■ **What you are asked to do**:
Each line of the material holding the word "Streptomyces" must be identified and copied.
····················
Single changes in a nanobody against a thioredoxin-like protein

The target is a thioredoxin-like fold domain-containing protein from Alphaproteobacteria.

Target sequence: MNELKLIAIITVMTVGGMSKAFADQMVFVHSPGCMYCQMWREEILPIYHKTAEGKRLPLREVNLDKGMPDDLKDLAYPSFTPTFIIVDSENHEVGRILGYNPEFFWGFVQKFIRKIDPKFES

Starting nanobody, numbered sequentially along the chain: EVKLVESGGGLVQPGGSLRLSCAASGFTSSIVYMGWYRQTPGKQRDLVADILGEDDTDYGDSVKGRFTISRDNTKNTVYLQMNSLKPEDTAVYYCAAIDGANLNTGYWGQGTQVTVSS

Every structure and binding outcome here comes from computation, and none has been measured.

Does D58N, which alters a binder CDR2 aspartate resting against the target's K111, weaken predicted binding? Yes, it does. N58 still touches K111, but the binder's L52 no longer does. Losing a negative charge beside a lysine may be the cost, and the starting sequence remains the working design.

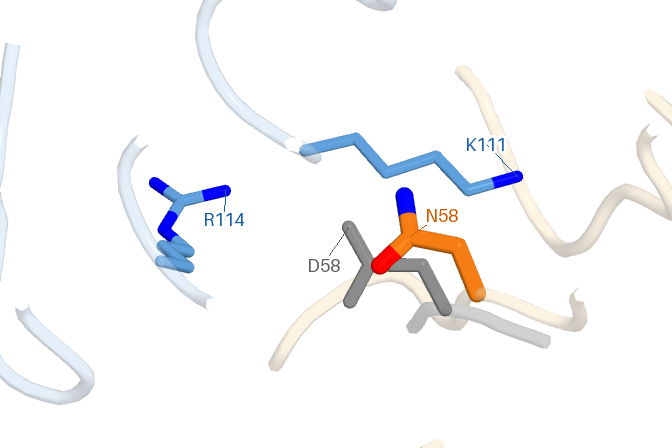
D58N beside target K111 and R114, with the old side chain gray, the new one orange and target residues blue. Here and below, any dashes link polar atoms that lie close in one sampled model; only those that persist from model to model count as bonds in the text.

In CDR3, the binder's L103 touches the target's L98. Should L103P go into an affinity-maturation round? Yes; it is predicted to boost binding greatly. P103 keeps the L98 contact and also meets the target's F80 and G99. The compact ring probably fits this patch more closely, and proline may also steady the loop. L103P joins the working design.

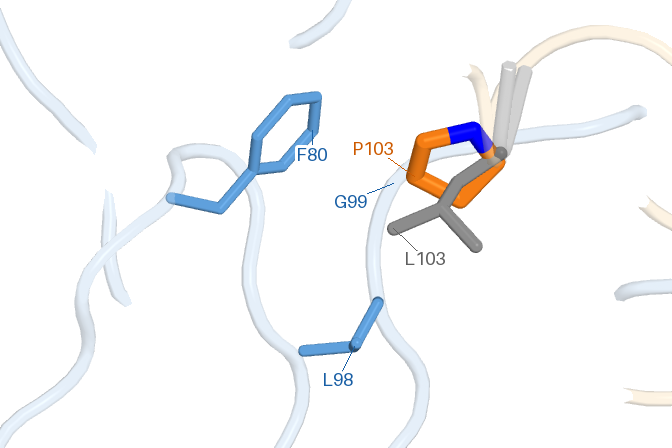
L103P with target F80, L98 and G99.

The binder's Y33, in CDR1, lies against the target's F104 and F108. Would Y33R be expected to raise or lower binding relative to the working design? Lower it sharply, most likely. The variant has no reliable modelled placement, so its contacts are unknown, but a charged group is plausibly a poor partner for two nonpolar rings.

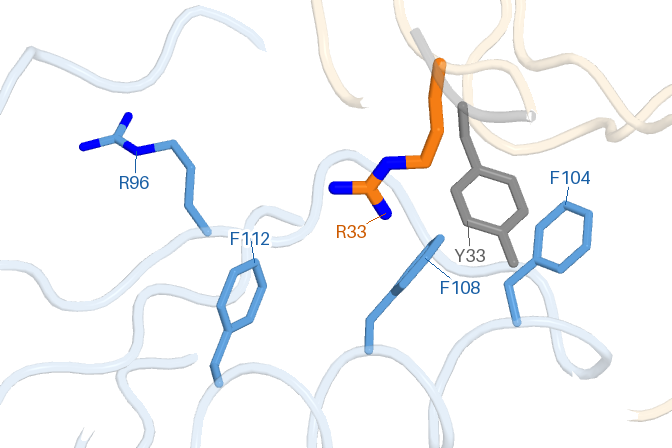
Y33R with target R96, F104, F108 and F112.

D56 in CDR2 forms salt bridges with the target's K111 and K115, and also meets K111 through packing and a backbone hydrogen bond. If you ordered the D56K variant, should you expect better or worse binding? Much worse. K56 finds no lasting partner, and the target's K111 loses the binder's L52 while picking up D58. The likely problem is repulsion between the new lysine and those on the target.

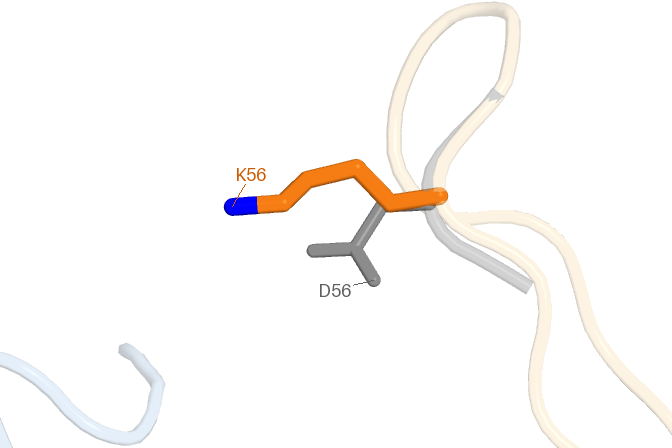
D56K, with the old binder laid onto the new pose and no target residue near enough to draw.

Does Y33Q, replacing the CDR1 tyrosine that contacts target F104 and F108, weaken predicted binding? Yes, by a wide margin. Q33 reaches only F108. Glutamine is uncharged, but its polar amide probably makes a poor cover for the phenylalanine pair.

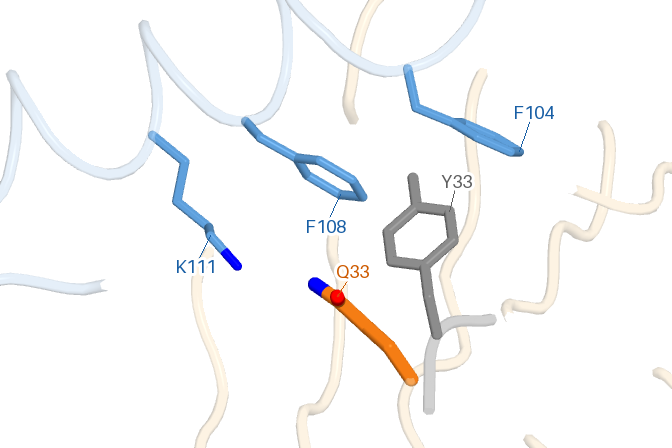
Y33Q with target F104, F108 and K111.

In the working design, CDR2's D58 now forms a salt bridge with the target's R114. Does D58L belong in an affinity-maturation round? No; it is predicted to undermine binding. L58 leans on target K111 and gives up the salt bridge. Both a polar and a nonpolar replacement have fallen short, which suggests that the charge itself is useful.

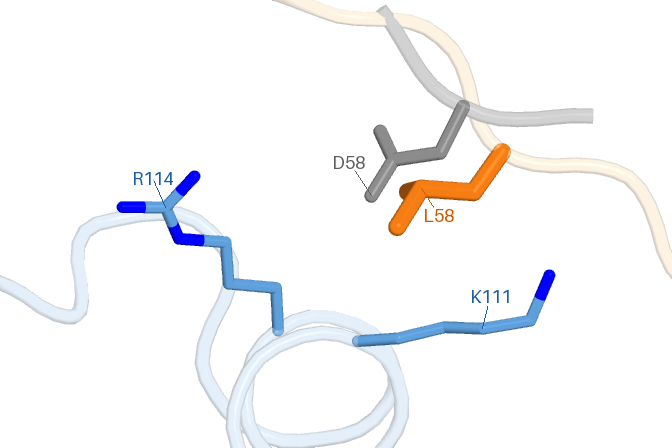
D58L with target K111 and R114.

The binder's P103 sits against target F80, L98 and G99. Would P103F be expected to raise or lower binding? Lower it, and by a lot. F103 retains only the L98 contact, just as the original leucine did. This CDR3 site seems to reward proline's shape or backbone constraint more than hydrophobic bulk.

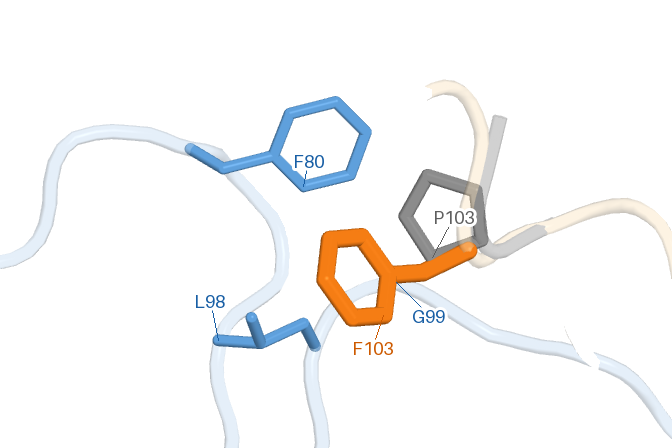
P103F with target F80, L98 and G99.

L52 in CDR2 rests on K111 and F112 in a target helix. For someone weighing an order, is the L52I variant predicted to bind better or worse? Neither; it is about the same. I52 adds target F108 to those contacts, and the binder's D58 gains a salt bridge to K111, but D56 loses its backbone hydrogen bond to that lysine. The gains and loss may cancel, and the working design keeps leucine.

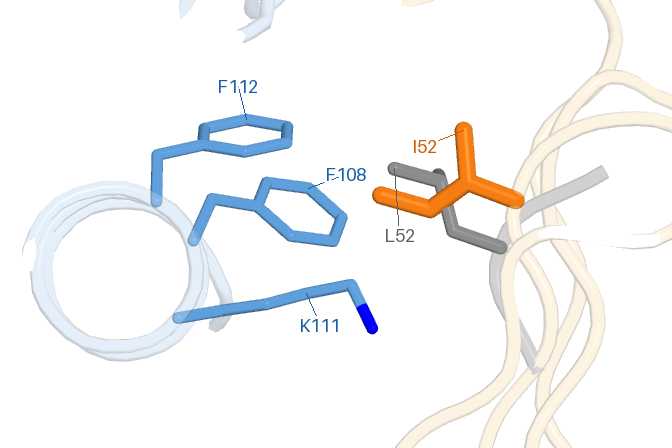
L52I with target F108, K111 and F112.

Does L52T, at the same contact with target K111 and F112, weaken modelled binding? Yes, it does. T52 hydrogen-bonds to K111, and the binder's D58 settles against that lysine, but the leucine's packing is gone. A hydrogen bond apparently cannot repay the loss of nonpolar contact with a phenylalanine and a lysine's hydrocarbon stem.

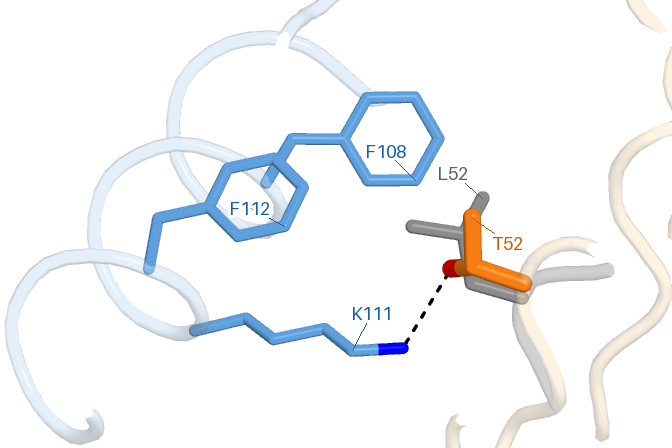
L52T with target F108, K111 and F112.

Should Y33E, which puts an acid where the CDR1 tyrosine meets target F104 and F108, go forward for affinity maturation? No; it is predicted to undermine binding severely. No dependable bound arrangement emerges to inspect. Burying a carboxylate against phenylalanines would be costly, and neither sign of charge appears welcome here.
····················
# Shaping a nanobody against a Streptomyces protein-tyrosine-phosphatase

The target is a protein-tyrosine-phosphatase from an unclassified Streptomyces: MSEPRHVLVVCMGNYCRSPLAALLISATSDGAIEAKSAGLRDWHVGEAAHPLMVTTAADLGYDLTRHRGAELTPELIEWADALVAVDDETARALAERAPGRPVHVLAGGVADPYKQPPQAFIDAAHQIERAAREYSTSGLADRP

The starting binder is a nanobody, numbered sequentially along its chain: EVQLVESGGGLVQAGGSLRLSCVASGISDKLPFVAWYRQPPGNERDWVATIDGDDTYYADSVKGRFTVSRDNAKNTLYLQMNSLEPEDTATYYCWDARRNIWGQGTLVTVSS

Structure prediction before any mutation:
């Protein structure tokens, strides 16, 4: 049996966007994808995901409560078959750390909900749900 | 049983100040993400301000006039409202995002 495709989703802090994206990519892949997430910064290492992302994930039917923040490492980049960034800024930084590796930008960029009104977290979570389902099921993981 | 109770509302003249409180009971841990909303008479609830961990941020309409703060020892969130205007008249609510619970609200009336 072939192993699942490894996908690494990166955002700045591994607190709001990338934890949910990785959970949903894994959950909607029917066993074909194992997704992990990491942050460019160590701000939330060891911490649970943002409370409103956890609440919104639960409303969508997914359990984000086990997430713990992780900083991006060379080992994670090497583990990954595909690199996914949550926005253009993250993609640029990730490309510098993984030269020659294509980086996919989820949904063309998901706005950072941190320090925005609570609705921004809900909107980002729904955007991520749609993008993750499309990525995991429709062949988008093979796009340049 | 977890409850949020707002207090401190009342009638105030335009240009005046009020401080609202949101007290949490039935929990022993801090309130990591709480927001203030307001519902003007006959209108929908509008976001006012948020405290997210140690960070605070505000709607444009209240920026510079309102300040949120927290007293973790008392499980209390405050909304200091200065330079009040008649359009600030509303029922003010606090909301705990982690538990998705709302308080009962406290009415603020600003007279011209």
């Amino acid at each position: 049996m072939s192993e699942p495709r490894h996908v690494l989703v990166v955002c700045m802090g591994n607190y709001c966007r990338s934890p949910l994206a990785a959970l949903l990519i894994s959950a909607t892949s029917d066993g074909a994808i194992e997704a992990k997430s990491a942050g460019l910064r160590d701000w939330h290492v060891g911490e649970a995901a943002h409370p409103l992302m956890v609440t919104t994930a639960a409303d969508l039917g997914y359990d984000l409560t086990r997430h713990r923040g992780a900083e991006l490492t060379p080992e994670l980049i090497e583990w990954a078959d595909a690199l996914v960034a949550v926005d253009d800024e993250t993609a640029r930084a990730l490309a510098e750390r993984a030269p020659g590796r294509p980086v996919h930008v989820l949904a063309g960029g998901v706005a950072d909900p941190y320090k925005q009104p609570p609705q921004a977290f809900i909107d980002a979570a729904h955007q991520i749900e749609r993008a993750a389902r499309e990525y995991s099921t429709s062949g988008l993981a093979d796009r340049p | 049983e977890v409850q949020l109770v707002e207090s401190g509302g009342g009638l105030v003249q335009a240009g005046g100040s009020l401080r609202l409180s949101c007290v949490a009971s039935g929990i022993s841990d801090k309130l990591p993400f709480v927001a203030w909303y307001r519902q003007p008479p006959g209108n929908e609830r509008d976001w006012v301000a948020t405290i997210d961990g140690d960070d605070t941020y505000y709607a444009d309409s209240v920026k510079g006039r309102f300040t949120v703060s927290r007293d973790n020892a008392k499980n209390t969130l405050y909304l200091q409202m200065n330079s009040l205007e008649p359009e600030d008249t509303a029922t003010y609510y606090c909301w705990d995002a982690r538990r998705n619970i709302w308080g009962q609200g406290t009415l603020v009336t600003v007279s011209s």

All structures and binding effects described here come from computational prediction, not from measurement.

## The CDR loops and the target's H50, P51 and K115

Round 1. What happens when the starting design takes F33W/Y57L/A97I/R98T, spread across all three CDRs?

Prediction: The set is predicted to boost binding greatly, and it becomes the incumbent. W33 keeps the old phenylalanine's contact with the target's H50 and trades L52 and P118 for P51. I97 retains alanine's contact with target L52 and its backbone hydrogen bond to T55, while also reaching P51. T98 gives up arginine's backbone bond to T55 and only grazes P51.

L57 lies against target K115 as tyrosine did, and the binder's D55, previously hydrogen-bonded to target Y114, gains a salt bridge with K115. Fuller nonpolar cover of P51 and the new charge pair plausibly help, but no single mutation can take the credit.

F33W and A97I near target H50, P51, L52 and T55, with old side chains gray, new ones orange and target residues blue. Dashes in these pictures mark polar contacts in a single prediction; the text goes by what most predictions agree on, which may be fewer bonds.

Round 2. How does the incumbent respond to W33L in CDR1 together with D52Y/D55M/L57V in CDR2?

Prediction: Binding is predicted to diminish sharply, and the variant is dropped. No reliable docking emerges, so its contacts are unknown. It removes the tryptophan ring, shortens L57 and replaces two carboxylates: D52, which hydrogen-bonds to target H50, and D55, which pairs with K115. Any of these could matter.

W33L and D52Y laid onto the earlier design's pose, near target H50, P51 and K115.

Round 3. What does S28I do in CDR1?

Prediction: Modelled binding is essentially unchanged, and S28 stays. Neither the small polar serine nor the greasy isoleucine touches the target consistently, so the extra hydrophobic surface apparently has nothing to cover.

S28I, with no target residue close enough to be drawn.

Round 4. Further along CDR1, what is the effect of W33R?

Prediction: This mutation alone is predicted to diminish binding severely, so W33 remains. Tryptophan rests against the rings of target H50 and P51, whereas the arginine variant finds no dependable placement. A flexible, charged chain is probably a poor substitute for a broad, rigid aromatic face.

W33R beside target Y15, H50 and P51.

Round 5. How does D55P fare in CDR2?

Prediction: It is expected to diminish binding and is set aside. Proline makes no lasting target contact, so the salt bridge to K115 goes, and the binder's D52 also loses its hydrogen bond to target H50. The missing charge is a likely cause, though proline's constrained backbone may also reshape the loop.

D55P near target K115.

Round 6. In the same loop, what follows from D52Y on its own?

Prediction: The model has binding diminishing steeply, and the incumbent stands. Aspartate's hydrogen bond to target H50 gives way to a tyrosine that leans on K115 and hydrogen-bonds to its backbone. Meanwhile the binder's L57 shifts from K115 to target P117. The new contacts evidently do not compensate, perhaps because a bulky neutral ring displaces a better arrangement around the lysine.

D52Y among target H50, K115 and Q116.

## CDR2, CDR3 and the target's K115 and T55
····················
■ **Answer section**:
# Shaping a nanobody against a Streptomyces protein-tyrosine-phosphatase
The target is a protein-tyrosine-phosphatase from an unclassified Streptomyces: MSEPRHVLVVCMGNYCRSPLAALLISATSDGAIEAKSAGLRDWHVGEAAHPLMVTTAADLGYDLTRHRGAELTPELIEWADALVAVDDETARALAERAPGRPVHVLAGGVADPYKQPPQAFIDAAHQIERAAREYSTSGLADRP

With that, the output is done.